An obvious-in-hindsight and yet still shocking experience was to spend deep quality time with non-immigrant East Asians. To me, the Chinese immigrant is someone who loves studying, making money, getting highly visible quantitative achievements, and is extremely competitive. But actually experiencing daily life in East Asia exposes you to a large number of people from all different points on the bell curve. In just a few weeks I met: people with great dreams and small dreams; who are full of love and energy, or burnt out from the new economy and just cynically scraping by; who dropped out of college, or even high school; fashionable supermodel delinquents sitting on the streets, smoking cigarettes with their friends; a government worker who pridefully refused to please his superiors; a wealthy bartender whose secret interest was medieval Mongolian history; people who have strong opinions on right and wrong, past and present; who are religious and love their country; people who drunkenly play elaborate Confucian etiquette games at large parties; people who chose unconventional paths and somehow found themselves as business owners. And to all of this, add my extended family members, most of whom I'd never met before in my life, loving and affectionate people, tender old grandparents and tiny giggling children, connected to me by blood and history, telling me stories about our shared ancestors.

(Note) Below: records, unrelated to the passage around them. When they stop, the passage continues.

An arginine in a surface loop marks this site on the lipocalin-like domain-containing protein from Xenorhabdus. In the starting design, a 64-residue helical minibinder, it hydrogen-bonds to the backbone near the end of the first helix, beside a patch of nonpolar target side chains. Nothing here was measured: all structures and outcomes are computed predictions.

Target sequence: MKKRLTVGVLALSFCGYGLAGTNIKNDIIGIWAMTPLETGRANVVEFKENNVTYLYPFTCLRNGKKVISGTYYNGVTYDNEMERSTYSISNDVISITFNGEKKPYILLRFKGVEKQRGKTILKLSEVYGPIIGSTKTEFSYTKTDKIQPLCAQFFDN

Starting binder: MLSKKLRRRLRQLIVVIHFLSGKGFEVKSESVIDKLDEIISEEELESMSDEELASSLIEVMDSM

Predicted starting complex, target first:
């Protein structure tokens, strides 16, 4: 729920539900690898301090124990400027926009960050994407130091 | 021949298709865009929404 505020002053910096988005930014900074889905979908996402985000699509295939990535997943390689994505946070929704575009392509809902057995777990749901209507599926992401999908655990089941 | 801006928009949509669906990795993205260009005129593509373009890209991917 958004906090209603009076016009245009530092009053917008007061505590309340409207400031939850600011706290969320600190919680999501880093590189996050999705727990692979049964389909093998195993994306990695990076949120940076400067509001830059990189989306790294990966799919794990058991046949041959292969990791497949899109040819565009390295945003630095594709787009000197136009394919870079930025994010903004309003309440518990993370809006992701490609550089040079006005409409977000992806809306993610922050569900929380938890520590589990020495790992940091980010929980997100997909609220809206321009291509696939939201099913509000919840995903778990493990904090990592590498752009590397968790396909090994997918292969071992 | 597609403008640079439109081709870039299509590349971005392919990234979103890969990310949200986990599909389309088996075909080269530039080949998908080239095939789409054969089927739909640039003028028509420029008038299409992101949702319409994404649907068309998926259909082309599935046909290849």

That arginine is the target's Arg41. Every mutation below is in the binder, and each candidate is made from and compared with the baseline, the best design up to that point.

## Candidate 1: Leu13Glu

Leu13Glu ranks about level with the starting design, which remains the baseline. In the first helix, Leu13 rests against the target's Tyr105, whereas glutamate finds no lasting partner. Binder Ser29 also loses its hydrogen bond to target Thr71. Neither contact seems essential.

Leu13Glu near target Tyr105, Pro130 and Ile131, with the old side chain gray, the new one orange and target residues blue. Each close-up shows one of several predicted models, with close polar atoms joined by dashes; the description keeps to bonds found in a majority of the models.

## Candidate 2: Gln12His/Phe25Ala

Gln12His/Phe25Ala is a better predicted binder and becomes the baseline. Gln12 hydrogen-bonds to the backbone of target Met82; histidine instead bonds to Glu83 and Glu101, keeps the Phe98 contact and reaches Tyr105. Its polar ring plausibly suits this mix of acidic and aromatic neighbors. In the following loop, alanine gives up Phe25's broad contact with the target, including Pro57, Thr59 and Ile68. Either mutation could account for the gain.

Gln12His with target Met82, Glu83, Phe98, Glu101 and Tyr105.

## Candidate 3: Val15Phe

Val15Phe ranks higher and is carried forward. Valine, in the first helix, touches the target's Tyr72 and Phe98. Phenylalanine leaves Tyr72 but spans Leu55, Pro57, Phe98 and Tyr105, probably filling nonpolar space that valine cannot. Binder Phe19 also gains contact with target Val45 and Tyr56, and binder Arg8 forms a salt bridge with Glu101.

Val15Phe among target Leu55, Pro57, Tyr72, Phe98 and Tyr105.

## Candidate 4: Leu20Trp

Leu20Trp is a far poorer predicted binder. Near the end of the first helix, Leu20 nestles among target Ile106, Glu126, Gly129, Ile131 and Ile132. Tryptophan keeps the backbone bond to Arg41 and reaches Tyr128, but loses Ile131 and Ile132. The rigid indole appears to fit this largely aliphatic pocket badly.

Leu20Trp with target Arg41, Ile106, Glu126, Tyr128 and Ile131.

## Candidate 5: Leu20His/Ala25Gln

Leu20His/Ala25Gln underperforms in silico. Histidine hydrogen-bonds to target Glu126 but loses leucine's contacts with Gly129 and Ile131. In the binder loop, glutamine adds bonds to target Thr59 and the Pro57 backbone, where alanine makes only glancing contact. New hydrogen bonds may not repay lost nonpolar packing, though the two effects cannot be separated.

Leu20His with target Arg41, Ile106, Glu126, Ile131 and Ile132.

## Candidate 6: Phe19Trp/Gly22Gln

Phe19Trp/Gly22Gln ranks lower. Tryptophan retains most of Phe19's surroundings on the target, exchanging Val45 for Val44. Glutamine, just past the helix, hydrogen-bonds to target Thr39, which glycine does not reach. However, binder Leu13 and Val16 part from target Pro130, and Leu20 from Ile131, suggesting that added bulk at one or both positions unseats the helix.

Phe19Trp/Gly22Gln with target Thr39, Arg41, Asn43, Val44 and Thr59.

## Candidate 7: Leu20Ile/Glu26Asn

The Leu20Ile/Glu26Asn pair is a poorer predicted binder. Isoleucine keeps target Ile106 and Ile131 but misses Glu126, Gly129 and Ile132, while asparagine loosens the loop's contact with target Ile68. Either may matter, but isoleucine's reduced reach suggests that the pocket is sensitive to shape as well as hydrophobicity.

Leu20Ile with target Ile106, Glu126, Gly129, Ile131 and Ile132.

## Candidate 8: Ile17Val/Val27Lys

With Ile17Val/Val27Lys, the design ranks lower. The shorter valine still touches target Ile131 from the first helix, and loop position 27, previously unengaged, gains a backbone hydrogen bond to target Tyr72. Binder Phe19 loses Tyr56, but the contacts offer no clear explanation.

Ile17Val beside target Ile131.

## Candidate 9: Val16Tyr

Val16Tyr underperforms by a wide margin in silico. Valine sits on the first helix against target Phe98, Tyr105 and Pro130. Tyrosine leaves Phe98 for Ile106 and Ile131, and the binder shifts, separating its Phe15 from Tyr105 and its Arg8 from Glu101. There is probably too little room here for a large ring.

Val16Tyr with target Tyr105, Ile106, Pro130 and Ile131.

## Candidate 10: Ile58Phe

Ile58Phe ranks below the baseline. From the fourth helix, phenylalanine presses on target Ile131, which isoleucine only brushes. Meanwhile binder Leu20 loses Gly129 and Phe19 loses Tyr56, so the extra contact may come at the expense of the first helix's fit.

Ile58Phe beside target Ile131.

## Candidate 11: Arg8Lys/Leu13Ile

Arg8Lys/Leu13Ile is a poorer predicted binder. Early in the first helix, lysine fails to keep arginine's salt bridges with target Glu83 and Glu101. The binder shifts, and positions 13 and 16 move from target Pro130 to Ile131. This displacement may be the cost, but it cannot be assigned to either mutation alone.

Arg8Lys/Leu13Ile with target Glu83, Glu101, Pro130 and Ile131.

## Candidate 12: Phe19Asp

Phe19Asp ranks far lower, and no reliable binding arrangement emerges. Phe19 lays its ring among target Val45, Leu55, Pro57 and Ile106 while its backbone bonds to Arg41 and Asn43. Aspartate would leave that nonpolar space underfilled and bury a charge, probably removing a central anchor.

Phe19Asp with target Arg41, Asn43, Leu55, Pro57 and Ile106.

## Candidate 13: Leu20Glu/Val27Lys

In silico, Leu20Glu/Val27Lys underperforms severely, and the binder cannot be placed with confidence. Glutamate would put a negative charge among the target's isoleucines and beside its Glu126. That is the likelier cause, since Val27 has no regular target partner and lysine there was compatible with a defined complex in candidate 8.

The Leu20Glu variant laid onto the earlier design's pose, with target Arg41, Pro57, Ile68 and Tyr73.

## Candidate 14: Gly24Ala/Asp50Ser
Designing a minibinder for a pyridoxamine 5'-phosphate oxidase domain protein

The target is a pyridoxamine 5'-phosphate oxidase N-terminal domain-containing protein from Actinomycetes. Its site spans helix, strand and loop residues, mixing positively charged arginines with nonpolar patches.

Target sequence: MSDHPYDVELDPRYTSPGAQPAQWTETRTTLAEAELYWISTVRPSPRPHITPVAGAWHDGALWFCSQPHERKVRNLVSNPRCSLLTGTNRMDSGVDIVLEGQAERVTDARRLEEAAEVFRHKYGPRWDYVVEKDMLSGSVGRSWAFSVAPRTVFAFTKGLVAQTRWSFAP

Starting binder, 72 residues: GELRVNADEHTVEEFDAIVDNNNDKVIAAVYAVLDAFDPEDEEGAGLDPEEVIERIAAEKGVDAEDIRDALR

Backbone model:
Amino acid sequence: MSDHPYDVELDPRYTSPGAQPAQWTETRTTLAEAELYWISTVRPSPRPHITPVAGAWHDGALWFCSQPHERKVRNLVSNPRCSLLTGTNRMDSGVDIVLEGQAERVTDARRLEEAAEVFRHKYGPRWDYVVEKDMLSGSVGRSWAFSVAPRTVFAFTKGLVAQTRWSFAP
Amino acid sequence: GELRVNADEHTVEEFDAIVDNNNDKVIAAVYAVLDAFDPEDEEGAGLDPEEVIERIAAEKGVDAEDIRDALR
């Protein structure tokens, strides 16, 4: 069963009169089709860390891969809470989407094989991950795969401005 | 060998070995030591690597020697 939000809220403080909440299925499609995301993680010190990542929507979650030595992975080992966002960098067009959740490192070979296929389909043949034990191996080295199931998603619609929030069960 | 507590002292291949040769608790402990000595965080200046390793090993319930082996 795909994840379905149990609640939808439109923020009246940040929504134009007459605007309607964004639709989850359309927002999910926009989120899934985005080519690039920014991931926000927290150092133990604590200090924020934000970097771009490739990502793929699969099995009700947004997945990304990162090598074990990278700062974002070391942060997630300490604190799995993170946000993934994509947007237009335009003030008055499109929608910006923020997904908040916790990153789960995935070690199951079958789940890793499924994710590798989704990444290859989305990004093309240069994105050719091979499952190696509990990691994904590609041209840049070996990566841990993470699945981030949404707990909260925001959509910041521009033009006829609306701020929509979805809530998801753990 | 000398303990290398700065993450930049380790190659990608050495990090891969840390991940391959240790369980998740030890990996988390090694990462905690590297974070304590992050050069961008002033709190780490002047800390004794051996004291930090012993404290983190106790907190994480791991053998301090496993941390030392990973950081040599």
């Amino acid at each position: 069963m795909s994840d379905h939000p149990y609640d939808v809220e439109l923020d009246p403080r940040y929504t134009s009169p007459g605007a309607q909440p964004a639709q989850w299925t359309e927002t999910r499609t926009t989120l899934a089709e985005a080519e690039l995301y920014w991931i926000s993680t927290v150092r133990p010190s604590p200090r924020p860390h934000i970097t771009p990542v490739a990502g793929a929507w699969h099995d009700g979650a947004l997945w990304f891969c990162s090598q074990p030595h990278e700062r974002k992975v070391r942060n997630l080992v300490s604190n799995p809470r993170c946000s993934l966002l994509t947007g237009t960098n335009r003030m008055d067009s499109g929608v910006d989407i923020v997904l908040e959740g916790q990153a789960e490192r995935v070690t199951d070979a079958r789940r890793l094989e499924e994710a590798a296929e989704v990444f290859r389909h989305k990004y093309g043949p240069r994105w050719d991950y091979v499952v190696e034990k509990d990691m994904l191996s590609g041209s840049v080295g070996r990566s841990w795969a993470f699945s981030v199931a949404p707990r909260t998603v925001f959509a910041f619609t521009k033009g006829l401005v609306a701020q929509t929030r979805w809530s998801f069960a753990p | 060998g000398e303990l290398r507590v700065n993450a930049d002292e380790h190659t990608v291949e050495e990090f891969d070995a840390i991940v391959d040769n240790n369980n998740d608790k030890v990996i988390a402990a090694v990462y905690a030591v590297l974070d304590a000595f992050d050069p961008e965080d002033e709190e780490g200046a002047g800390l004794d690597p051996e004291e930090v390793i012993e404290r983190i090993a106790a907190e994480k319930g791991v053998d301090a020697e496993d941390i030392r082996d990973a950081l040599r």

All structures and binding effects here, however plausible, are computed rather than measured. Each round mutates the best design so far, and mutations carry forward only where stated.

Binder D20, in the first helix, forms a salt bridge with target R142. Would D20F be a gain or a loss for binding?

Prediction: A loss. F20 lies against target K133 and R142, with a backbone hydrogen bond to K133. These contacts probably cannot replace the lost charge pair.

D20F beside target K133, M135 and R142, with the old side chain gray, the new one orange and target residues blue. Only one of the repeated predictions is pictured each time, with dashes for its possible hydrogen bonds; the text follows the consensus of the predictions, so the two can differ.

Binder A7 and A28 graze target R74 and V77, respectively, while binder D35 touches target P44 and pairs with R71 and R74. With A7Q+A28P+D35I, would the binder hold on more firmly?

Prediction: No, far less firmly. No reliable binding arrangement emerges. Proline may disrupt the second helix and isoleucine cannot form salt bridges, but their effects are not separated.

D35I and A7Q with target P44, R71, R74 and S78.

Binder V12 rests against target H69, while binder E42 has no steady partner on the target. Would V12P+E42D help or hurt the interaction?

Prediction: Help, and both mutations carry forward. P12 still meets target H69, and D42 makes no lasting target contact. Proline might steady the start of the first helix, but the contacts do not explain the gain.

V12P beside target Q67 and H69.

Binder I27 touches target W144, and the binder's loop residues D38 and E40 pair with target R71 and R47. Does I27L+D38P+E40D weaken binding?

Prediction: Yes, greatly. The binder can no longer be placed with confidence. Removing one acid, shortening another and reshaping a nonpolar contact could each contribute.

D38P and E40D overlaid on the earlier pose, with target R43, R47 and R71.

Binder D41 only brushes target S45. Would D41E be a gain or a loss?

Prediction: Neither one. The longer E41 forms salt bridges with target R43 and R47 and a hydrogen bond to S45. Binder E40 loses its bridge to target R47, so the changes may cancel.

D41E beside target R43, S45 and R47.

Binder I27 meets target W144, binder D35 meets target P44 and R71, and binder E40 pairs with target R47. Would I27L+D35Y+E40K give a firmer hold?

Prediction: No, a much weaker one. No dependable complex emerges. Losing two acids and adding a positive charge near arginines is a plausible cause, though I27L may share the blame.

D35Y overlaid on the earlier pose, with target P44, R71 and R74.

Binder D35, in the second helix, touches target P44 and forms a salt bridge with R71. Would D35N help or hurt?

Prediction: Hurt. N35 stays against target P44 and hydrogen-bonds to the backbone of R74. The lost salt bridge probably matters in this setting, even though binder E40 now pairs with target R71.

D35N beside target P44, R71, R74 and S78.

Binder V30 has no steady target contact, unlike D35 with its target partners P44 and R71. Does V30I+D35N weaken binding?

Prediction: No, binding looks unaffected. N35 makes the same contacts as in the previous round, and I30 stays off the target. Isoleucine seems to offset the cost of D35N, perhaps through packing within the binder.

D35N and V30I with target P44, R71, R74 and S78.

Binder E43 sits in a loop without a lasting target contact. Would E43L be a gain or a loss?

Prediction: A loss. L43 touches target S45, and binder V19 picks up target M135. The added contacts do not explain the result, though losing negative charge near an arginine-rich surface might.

Being an overseas Chinese means you only get to be friends with a teeny tiny demographic province of 3 percent, the small herd of people who chose to leave their country in the pursuit of great success and opportunity, a minuscule droplet in the vast sea of personal existence. Being in the homeland means communion and understanding with the other 97 percent, those real individuals filled with hot human blood and differently-colored lives, people whose stories are often forgotten and neglected abroad, a massive blind spot in the diaspora vision. In our fast-paced and chaotic times, feeling at home is a great privilege which is denied to many. If we've already gotten used to a mediocre world, we might forget to reach our hands out to grasp for something more. Zhuangzi 庄子 said: "A frog in the well (井底之蛙) cannot conceive of the vast ocean." In the next few days, I hope to keep swimming in this vast ocean and to escape from the well of my limited experiences, to unlock the 100 percent, to learn something more about being a real human.